-- What you should do --
Copy out, from the data below, each line in which the word "appears" occurs.

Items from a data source
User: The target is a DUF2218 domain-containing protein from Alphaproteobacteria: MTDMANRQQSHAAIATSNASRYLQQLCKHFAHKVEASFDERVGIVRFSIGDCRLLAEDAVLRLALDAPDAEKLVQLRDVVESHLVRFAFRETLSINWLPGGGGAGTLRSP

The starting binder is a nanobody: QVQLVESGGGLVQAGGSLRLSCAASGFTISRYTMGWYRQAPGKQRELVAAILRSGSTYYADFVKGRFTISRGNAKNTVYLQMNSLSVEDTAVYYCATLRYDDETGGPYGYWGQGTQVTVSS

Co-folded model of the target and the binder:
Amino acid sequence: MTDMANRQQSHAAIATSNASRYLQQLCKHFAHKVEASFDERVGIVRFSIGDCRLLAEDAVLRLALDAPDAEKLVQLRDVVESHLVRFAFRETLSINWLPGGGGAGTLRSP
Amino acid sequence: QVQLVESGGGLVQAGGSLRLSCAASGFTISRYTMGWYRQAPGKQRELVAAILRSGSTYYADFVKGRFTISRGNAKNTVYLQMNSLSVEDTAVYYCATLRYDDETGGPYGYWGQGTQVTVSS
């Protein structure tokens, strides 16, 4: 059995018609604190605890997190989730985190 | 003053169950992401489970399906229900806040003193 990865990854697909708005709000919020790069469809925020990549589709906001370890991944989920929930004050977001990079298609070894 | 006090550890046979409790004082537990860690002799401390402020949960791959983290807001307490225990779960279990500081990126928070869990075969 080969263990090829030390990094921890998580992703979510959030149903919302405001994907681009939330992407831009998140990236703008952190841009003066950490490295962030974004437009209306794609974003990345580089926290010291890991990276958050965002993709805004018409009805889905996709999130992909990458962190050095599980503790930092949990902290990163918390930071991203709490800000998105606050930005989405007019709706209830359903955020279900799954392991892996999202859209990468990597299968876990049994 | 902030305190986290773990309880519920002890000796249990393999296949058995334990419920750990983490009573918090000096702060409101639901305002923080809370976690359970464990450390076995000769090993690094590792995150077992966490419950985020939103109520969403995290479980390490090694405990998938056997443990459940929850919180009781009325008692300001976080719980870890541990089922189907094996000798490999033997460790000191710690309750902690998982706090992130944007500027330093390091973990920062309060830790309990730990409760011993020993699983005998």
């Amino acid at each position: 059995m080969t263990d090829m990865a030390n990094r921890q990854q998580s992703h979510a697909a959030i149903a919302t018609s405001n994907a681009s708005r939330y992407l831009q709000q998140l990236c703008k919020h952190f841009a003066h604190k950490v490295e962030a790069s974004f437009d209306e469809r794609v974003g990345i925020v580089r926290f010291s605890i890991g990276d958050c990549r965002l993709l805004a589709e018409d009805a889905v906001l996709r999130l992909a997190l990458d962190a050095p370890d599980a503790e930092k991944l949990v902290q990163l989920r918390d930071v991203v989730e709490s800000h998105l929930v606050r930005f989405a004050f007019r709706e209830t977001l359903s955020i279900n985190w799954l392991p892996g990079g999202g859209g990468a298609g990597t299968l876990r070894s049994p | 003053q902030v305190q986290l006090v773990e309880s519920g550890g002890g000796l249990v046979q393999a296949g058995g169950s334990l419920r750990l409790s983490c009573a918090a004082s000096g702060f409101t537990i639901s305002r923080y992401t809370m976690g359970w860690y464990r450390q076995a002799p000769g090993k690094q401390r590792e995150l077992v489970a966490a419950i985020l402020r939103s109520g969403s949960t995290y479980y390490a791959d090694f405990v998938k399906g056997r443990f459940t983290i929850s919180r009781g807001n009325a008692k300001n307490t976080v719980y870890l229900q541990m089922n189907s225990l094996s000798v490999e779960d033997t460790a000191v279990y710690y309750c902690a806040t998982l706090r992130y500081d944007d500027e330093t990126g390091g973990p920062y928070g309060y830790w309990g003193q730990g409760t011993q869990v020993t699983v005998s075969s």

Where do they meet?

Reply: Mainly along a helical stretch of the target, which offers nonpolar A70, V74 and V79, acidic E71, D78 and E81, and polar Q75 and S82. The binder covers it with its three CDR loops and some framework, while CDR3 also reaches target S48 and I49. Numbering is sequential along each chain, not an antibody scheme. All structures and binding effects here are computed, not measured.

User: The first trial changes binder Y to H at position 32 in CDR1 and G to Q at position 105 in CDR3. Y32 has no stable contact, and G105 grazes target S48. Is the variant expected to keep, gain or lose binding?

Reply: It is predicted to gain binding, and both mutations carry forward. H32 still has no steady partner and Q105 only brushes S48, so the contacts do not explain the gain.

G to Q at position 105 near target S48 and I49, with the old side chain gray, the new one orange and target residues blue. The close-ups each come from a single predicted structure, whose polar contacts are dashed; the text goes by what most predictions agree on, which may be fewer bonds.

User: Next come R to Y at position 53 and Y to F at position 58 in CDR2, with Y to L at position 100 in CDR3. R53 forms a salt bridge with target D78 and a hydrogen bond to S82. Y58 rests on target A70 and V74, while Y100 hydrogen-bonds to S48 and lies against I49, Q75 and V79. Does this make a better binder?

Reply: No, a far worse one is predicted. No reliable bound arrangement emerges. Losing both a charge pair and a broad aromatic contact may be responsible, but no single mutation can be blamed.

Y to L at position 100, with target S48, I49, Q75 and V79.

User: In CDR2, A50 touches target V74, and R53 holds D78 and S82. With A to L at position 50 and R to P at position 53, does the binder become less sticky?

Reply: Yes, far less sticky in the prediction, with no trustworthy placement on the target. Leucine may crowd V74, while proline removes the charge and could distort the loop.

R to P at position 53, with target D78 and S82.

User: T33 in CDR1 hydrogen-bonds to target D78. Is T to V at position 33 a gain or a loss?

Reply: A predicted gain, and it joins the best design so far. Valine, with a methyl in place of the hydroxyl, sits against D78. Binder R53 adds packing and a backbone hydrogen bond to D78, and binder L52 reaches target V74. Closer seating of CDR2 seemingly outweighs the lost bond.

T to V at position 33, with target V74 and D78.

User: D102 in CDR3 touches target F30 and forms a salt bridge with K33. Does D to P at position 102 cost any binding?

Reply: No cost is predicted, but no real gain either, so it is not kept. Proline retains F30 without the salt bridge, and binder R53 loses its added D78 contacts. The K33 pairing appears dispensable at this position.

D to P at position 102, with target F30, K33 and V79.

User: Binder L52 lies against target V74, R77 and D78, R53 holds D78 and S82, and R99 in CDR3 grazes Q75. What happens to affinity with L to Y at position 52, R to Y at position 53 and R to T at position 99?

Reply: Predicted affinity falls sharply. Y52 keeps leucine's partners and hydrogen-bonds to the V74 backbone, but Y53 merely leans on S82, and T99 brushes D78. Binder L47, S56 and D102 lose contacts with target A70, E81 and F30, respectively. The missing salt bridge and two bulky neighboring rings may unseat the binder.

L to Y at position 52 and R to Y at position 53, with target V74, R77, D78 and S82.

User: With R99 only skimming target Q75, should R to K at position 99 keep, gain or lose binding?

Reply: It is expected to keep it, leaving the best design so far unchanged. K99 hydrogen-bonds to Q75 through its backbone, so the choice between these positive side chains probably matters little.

...

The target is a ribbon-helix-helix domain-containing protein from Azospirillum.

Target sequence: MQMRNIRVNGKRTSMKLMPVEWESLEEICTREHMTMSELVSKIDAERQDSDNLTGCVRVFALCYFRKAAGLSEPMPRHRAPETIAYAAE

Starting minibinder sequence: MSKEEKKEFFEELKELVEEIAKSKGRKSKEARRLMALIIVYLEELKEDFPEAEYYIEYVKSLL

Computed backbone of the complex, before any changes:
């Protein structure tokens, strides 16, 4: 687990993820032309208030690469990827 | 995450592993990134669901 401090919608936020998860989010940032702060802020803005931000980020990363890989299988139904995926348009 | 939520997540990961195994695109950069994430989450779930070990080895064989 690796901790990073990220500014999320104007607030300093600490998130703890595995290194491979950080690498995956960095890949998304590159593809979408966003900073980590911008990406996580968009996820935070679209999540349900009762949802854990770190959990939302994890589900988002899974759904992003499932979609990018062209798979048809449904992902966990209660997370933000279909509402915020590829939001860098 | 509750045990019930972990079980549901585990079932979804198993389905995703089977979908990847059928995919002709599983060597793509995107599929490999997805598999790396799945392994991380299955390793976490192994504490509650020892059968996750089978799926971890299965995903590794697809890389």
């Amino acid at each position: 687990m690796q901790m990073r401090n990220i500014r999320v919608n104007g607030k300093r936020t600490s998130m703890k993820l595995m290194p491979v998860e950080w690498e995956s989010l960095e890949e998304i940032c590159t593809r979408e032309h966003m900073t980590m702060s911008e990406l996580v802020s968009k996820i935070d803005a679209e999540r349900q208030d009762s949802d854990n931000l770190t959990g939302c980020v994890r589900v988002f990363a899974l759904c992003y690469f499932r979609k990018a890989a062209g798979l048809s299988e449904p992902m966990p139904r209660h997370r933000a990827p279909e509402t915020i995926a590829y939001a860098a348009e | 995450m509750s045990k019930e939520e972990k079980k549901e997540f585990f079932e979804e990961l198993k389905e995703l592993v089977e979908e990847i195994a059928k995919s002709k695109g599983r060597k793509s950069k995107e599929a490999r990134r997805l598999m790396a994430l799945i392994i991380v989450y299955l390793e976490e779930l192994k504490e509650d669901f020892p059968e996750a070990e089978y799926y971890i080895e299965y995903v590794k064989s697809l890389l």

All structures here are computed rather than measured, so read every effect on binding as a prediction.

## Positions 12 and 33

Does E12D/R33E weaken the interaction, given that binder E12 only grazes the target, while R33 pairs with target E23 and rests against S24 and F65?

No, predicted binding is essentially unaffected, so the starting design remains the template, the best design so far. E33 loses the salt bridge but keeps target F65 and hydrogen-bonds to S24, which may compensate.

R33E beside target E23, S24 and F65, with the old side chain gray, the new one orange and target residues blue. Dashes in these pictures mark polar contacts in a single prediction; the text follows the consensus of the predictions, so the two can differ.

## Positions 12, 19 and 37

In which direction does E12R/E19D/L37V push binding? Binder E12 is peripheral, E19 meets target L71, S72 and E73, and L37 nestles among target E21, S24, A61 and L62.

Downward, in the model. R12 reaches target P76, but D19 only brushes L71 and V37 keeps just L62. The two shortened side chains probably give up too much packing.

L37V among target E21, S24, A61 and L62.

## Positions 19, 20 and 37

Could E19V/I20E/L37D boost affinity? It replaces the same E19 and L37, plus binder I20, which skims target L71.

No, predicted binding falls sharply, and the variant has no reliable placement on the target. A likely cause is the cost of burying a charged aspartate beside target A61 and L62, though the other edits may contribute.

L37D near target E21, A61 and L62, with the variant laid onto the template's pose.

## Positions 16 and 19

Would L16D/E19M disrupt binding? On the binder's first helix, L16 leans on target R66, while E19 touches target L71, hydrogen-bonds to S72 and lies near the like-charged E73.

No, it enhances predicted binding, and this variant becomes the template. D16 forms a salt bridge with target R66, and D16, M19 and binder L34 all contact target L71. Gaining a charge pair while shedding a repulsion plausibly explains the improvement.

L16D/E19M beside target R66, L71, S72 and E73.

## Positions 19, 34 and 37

---

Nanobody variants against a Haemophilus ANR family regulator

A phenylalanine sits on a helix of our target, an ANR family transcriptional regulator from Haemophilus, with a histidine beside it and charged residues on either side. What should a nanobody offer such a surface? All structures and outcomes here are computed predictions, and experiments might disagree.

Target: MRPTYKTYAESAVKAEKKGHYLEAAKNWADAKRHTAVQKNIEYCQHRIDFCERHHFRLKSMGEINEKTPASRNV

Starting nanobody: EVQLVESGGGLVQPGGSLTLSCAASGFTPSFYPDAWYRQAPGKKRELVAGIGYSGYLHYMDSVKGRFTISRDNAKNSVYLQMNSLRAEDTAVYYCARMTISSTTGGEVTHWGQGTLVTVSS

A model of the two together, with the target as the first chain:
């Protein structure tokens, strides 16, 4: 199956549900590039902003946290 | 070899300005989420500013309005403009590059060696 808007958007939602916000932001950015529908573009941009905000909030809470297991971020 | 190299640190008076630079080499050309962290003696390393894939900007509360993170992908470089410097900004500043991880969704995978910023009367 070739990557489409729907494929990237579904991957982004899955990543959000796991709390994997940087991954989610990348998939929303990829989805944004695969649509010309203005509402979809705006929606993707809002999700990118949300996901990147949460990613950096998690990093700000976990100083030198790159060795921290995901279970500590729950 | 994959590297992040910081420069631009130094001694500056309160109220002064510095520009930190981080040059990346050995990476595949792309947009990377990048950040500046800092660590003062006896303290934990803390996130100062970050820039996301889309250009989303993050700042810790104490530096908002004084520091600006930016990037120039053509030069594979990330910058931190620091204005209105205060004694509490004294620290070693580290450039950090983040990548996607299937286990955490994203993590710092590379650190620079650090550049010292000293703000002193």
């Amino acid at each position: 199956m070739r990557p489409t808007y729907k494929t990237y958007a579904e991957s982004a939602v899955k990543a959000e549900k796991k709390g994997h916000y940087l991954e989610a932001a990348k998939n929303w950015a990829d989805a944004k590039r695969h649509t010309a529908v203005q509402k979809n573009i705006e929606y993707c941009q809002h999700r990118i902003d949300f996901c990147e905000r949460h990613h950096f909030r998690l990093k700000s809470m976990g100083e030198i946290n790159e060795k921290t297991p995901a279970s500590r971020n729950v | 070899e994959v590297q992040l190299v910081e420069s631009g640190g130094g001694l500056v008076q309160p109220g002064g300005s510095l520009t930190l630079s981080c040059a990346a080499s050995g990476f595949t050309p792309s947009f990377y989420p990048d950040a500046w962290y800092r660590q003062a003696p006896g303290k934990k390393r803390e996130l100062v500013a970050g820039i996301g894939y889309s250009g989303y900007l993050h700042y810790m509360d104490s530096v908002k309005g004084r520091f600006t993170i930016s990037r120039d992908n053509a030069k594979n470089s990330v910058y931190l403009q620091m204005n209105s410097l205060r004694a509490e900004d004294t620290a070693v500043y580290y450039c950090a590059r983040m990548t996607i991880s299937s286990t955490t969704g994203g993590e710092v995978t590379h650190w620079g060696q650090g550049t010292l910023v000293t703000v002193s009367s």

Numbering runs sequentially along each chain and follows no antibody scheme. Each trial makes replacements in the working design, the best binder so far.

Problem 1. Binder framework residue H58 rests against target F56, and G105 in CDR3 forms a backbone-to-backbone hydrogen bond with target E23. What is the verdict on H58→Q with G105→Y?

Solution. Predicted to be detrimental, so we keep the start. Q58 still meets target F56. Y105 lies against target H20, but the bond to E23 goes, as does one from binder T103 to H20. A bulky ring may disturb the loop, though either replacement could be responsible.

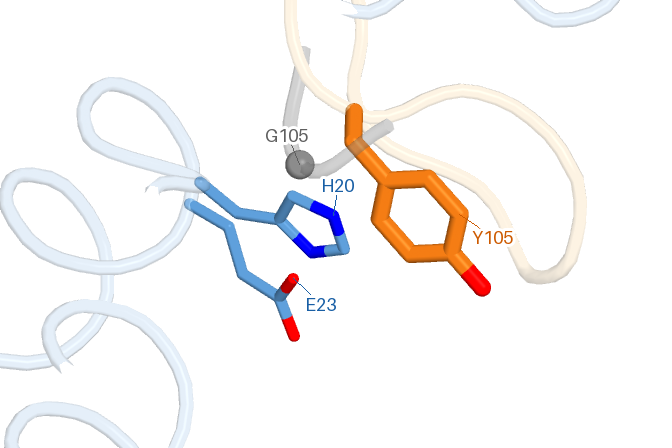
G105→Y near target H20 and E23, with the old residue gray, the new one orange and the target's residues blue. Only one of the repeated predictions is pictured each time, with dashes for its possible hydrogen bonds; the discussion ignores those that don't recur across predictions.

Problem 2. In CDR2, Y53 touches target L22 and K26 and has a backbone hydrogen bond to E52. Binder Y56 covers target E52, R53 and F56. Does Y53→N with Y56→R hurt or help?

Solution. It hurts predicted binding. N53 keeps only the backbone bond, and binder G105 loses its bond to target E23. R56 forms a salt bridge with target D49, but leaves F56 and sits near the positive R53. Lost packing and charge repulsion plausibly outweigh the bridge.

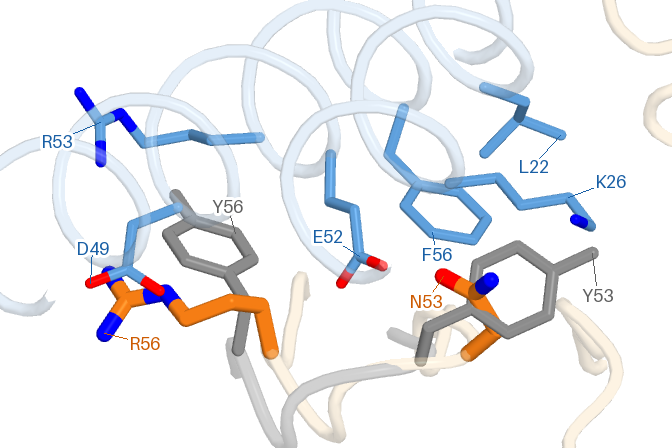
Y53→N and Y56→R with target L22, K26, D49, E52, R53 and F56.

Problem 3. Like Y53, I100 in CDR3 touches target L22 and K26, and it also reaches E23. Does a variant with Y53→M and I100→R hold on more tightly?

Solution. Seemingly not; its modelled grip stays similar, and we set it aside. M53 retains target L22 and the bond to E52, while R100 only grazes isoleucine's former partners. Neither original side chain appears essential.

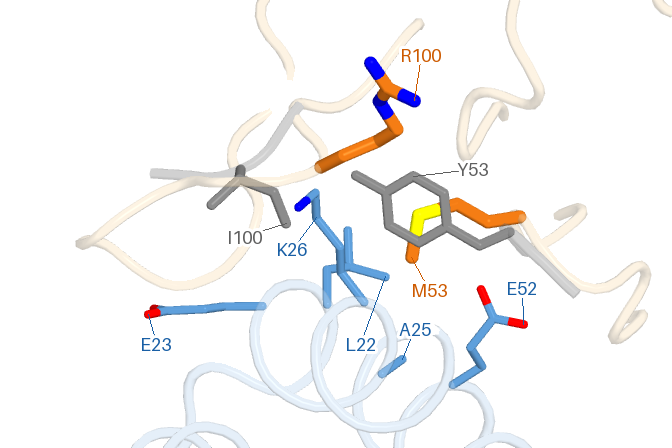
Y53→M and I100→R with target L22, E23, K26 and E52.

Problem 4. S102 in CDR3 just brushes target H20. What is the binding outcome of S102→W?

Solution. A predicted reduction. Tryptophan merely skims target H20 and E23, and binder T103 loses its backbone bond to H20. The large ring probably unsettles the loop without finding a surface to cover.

-- The completed task --
Reply: No cost is predicted, but no real gain either, so it is not kept. Proline retains F30 without the salt bridge, and binder R53 loses its added D78 contacts. The K33 pairing appears dispensable at this position.
Solution. Seemingly not; its modelled grip stays similar, and we set it aside. M53 retains target L22 and the bond to E52, while R100 only grazes isoleucine's former partners. Neither original side chain appears essential.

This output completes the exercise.